The surprise release of GTA 6's second trailer has reignited the hype around one of the most anticipated games in years. I first played GTA: Vice City when I was just 10 (yes, I know — it was rated 18+). I used to come home from school, eat lunch, fire up the PlayStation, and spend my afternoons cruising around Vice City with Flash FM playing in the background.
Today, playing a new GTA isn’t just about gaming — it’s a nostalgic dive back into adolescence.
When people say “the ‘80s had the best music,” I don’t always agree. But I get it. Music from Fever 105 or Flash FM brings back memories of simpler times: family, peace of mind, no financial worries. That’s why the upcoming release of GTA 6, set for May 26, 2026, means more to me than just a new game.
I don’t even own a console today. And to be honest, I don’t have the money to buy one either. If you’ve been following my monthly financial updates here on the blog, you’ll know that every franc I earn is carefully divided between savings, debts, and small investments.
Buying a PlayStation 5 or Xbox Series X — plus the game — would cost me at least CHF 600. That’s a lot when you’re watching every expense.
There are 12 monthly paychecks left until the game is released. My goal? To save the money by investing in… GTA 6.
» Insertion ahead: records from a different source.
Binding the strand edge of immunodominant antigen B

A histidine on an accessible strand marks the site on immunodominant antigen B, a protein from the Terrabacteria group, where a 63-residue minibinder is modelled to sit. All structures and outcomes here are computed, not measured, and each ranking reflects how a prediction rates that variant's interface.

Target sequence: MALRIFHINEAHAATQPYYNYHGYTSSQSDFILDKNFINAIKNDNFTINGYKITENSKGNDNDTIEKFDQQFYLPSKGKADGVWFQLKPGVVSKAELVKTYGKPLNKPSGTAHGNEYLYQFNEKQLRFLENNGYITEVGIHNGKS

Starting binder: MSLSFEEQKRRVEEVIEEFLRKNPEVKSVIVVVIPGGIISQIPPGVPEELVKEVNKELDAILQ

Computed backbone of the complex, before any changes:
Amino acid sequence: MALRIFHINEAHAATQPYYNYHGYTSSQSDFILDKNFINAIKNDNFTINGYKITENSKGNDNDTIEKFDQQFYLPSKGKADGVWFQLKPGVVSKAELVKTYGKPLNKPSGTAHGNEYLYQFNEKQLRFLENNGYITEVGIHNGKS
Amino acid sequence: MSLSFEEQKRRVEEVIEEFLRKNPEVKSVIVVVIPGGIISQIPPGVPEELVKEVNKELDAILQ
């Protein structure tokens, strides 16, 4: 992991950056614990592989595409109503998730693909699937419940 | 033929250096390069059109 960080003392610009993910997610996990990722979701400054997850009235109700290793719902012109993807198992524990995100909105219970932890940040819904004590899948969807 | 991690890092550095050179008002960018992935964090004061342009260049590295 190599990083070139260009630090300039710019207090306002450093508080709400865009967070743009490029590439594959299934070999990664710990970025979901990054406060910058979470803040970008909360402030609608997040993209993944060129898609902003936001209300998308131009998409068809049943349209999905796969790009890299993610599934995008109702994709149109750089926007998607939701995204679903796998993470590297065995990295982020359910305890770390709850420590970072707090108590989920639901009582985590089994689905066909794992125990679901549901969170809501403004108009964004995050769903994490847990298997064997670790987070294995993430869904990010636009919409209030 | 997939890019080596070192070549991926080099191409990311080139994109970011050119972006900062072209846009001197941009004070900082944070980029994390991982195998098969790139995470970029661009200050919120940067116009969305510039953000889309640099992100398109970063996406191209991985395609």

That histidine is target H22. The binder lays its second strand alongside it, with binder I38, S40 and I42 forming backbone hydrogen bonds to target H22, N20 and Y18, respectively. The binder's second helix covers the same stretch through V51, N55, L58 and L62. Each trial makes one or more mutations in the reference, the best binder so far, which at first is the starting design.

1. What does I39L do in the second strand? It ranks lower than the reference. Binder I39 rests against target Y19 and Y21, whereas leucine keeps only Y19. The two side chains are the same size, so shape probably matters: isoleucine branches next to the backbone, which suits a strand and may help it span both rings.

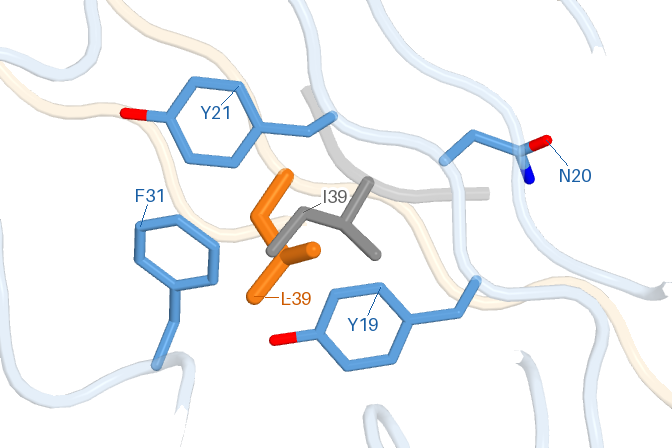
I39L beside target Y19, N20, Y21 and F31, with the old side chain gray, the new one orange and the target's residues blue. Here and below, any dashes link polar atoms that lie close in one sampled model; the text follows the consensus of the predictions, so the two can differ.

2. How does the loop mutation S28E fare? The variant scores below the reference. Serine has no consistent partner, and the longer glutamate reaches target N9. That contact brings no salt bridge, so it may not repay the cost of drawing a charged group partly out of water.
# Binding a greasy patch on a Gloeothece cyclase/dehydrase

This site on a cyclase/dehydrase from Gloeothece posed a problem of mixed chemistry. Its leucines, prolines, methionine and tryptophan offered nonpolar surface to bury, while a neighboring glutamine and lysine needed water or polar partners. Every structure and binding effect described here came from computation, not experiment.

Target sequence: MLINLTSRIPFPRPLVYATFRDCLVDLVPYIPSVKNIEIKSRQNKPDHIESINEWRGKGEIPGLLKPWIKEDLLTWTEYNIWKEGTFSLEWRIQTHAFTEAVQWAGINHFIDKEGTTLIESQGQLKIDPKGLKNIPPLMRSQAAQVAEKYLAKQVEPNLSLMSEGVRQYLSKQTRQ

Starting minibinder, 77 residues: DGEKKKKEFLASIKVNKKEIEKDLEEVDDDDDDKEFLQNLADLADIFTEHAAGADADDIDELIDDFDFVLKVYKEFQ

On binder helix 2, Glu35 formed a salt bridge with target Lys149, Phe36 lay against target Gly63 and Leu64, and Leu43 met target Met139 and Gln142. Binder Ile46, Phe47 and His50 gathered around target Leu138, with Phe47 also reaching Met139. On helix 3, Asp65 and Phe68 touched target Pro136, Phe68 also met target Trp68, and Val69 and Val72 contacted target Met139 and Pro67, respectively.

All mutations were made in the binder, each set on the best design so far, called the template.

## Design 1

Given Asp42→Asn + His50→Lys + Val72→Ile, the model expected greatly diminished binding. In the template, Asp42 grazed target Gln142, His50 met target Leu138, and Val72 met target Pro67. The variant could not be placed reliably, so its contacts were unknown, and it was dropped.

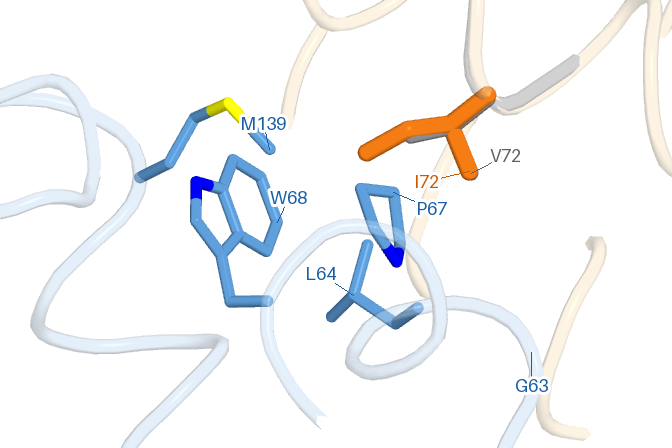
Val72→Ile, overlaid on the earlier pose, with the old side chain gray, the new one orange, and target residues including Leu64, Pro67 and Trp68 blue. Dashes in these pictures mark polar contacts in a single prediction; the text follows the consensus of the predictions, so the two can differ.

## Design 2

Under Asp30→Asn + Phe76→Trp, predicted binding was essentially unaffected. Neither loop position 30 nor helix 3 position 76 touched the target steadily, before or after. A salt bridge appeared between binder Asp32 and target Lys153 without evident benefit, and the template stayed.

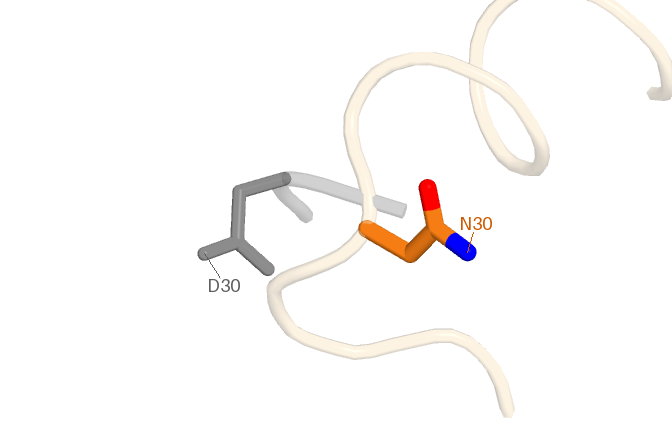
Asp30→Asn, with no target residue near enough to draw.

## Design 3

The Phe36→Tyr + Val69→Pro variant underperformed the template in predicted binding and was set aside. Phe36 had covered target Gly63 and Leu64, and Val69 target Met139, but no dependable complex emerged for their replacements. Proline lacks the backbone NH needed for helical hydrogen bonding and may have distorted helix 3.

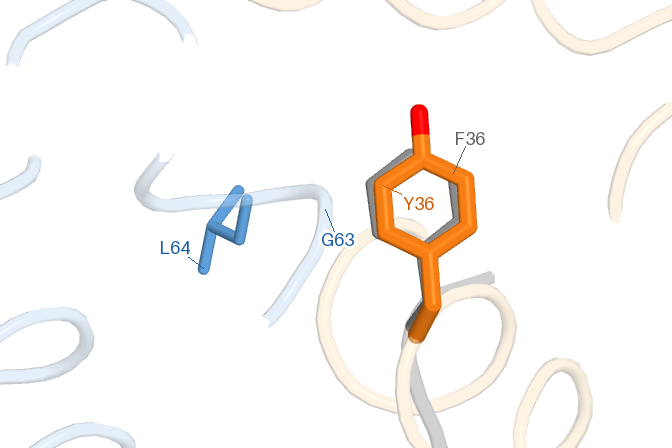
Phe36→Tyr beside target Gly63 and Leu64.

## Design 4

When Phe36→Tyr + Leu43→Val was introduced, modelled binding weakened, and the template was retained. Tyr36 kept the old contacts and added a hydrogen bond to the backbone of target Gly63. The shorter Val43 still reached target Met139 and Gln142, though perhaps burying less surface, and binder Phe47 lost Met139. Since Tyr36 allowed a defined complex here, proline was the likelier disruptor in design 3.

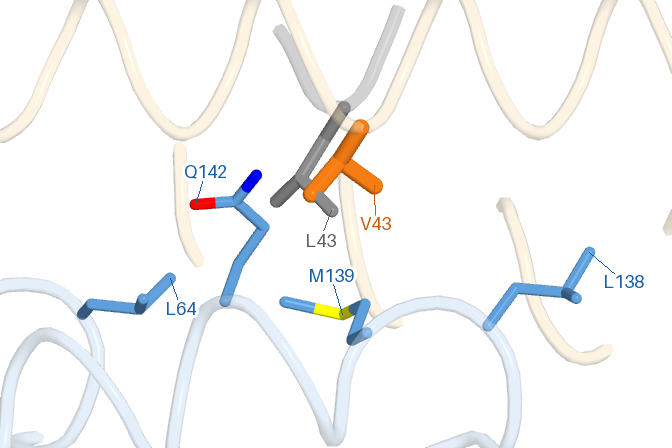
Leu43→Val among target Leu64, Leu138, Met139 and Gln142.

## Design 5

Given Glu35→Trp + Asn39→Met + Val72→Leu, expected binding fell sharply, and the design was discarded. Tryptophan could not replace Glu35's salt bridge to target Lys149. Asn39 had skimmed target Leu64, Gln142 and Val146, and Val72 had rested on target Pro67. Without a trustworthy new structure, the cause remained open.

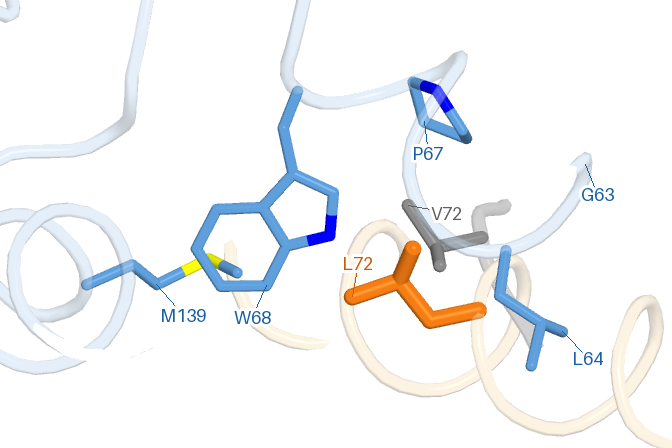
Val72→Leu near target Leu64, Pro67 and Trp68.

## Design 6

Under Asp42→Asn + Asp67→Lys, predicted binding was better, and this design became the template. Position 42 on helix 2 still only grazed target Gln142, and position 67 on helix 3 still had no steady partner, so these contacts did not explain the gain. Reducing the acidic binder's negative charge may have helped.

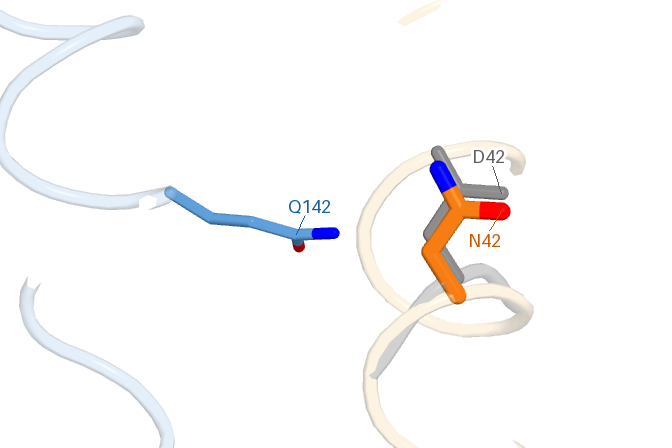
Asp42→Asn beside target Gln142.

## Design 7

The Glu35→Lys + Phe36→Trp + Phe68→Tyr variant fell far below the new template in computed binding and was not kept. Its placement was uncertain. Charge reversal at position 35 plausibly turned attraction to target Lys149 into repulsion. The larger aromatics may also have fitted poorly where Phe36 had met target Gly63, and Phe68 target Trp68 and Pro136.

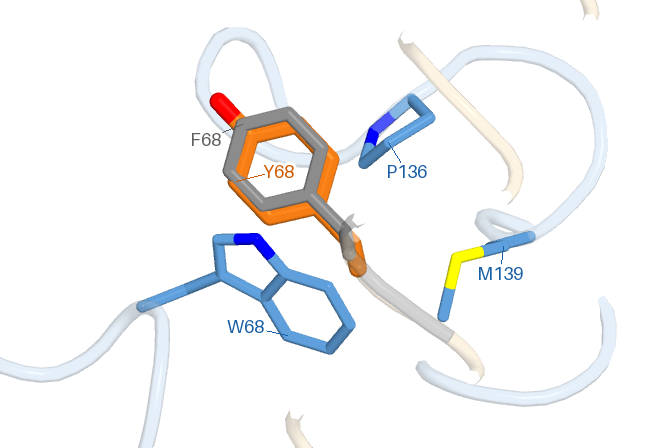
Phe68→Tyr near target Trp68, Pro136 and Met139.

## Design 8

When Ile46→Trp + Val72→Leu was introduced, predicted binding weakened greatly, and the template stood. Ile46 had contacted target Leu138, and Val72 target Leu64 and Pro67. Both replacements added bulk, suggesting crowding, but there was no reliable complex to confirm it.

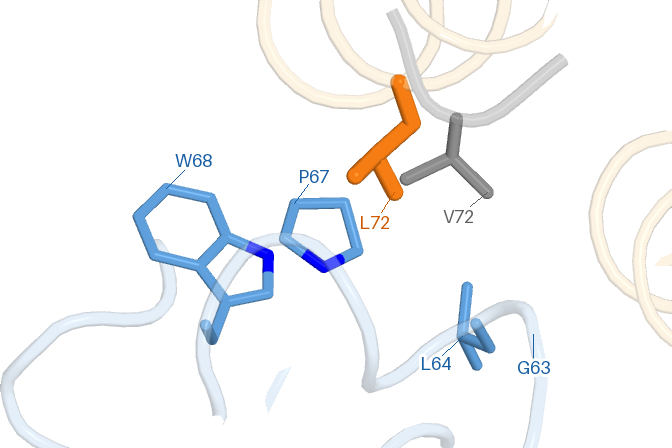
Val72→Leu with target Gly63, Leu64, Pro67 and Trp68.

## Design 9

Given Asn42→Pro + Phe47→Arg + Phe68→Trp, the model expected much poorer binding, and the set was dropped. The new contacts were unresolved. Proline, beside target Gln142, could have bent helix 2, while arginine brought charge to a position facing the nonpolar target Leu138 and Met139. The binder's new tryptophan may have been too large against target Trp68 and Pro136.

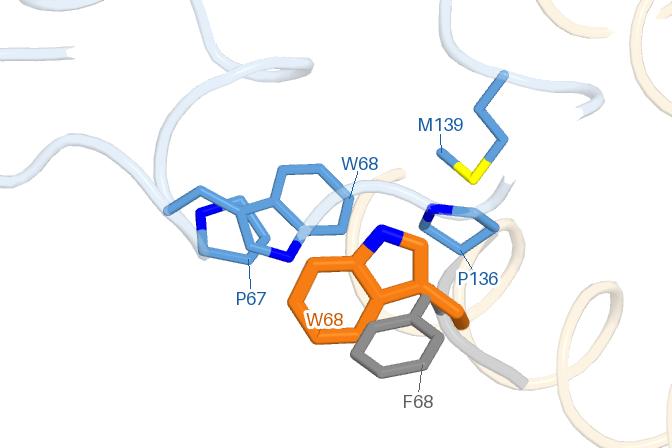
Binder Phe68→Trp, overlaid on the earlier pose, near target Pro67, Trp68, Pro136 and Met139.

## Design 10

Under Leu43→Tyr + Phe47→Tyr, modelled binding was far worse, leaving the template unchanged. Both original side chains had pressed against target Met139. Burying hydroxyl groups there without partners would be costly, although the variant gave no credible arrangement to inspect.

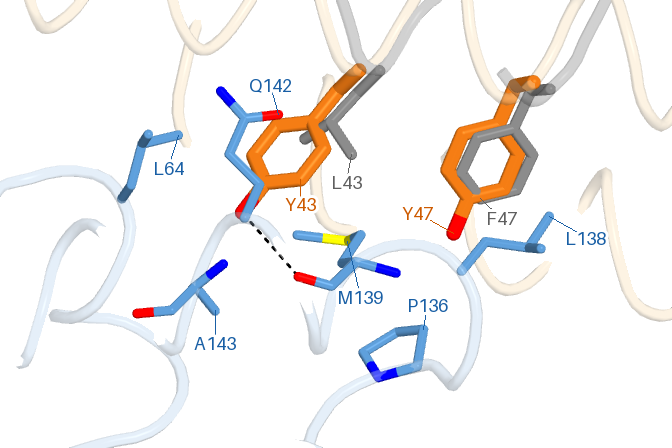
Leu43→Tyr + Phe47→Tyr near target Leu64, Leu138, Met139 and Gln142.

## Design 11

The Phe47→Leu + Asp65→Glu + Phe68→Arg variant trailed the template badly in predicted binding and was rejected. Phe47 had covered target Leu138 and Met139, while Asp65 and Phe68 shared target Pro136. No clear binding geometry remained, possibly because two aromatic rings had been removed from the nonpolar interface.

Each month, I’ll invest CHF 50 into fractional shares of Take-Two Interactive (TTWO) — the parent company of Rockstar Games, which develops GTA.
The idea is simple: if Take-Two’s stock rises around the launch — or if they announce an online version that brings in recurring revenue — I could sell my shares and use the gains to buy the console and the game. Of course, it’s a personal bet, not a guaranteed strategy. Take-Two has already forecasted strong results, so some of that hype might already be priced in. But I believe the launch will attract enough attention to move the stock.
⚠️ Disclaimer
I’m not a financial advisor. This is not investment advice — just a personal project based on my passion for GTA and the idea of mixing nostalgia, saving, and learning about investing.
I’ll be using Revolut to buy the shares. The platform lets small investors buy fractional shares — perfect if you’re working with a tight budget.
I already use Revolut to convert part of my salary into euros and send it to other accounts. For this project, I’ll simply convert a few extra francs each month and invest them. There are some fees, but they’re low and manageable for a small-scale experiment like this.